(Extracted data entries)
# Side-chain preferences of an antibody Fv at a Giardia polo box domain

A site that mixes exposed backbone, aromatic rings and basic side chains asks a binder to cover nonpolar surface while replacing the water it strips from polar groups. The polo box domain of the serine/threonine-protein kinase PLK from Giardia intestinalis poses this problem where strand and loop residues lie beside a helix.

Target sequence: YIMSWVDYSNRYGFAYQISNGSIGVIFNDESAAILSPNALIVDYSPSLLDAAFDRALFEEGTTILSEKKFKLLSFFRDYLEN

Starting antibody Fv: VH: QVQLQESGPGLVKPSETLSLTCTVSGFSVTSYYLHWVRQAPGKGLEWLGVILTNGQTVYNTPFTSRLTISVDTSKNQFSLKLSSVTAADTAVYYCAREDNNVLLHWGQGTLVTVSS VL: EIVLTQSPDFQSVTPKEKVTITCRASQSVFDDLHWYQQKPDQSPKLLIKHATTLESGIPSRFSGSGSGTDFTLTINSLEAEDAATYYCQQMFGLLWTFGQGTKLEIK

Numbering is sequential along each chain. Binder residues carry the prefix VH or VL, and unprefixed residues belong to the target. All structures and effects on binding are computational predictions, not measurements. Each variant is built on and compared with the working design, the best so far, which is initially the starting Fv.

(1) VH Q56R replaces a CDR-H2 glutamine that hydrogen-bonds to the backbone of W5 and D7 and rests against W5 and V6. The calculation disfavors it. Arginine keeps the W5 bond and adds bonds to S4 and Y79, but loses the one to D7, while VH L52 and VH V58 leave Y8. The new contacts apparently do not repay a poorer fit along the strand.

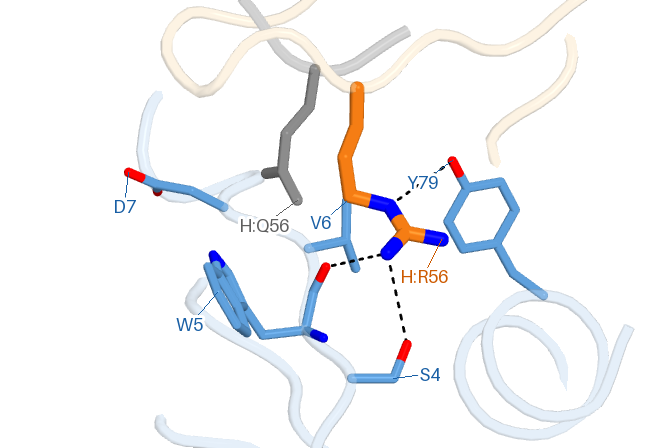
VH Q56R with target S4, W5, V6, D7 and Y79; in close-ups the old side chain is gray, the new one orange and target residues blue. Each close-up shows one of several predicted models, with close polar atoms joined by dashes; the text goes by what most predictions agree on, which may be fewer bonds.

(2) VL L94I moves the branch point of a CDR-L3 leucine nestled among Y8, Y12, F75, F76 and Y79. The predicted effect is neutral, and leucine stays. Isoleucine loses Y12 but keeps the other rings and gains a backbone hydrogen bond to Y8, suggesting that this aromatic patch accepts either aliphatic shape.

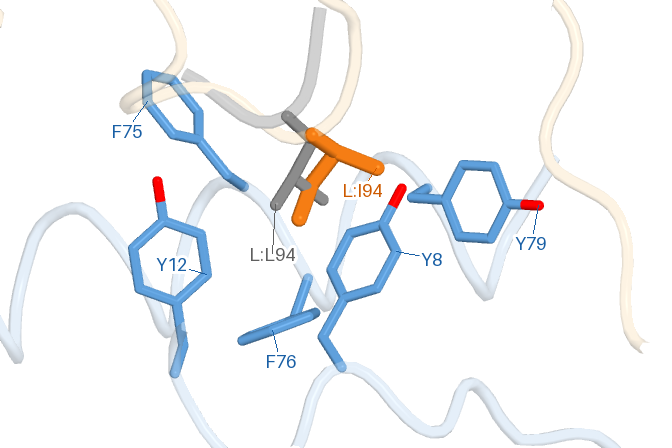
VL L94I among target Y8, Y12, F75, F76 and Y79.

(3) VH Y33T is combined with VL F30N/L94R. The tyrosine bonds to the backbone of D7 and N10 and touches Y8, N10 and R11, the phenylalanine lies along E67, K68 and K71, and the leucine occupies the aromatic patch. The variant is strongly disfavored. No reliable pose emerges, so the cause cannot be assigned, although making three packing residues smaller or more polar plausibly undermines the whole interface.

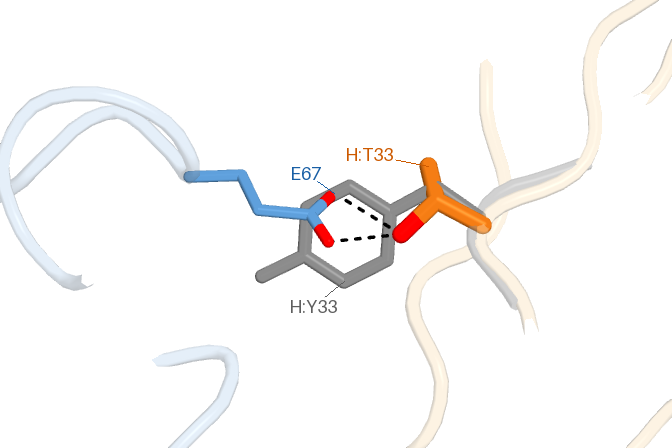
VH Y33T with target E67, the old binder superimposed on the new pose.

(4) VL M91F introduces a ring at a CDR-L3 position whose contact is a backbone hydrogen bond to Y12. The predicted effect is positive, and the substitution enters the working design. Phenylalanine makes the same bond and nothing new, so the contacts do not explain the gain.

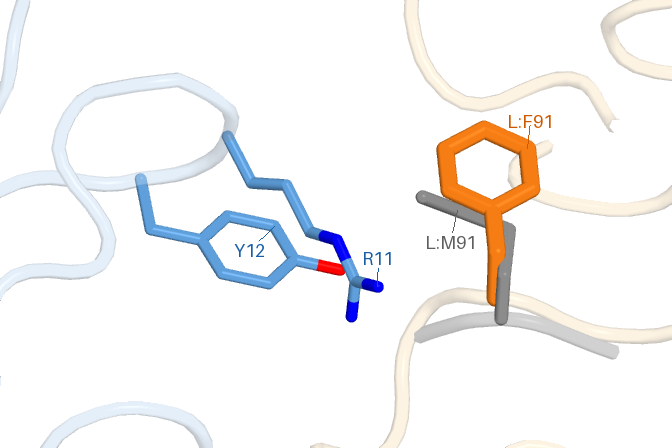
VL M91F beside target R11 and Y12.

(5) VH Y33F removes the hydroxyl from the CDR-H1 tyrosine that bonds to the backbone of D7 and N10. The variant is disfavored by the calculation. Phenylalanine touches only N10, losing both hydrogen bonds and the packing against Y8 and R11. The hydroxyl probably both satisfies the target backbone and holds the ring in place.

**What is needed:**
The required output is every line of the data above, set down exactly and stripped of pictures.

**Answer for this exercise:**
# Side-chain preferences of an antibody Fv at a Giardia polo box domain

A site that mixes exposed backbone, aromatic rings and basic side chains asks a binder to cover nonpolar surface while replacing the water it strips from polar groups. The polo box domain of the serine/threonine-protein kinase PLK from Giardia intestinalis poses this problem where strand and loop residues lie beside a helix.

Target sequence: YIMSWVDYSNRYGFAYQISNGSIGVIFNDESAAILSPNALIVDYSPSLLDAAFDRALFEEGTTILSEKKFKLLSFFRDYLEN

Starting antibody Fv: VH: QVQLQESGPGLVKPSETLSLTCTVSGFSVTSYYLHWVRQAPGKGLEWLGVILTNGQTVYNTPFTSRLTISVDTSKNQFSLKLSSVTAADTAVYYCAREDNNVLLHWGQGTLVTVSS VL: EIVLTQSPDFQSVTPKEKVTITCRASQSVFDDLHWYQQKPDQSPKLLIKHATTLESGIPSRFSGSGSGTDFTLTINSLEAEDAATYYCQQMFGLLWTFGQGTKLEIK

Numbering is sequential along each chain. Binder residues carry the prefix VH or VL, and unprefixed residues belong to the target. All structures and effects on binding are computational predictions, not measurements. Each variant is built on and compared with the working design, the best so far, which is initially the starting Fv.

(1) VH Q56R replaces a CDR-H2 glutamine that hydrogen-bonds to the backbone of W5 and D7 and rests against W5 and V6. The calculation disfavors it. Arginine keeps the W5 bond and adds bonds to S4 and Y79, but loses the one to D7, while VH L52 and VH V58 leave Y8. The new contacts apparently do not repay a poorer fit along the strand.

VH Q56R with target S4, W5, V6, D7 and Y79; in close-ups the old side chain is gray, the new one orange and target residues blue. Each close-up shows one of several predicted models, with close polar atoms joined by dashes; the text goes by what most predictions agree on, which may be fewer bonds.

(2) VL L94I moves the branch point of a CDR-L3 leucine nestled among Y8, Y12, F75, F76 and Y79. The predicted effect is neutral, and leucine stays. Isoleucine loses Y12 but keeps the other rings and gains a backbone hydrogen bond to Y8, suggesting that this aromatic patch accepts either aliphatic shape.

VL L94I among target Y8, Y12, F75, F76 and Y79.

(3) VH Y33T is combined with VL F30N/L94R. The tyrosine bonds to the backbone of D7 and N10 and touches Y8, N10 and R11, the phenylalanine lies along E67, K68 and K71, and the leucine occupies the aromatic patch. The variant is strongly disfavored. No reliable pose emerges, so the cause cannot be assigned, although making three packing residues smaller or more polar plausibly undermines the whole interface.

VH Y33T with target E67, the old binder superimposed on the new pose.

(4) VL M91F introduces a ring at a CDR-L3 position whose contact is a backbone hydrogen bond to Y12. The predicted effect is positive, and the substitution enters the working design. Phenylalanine makes the same bond and nothing new, so the contacts do not explain the gain.

VL M91F beside target R11 and Y12.

(5) VH Y33F removes the hydroxyl from the CDR-H1 tyrosine that bonds to the backbone of D7 and N10. The variant is disfavored by the calculation. Phenylalanine touches only N10, losing both hydrogen bonds and the packing against Y8 and R11. The hydroxyl probably both satisfies the target backbone and holds the ring in place.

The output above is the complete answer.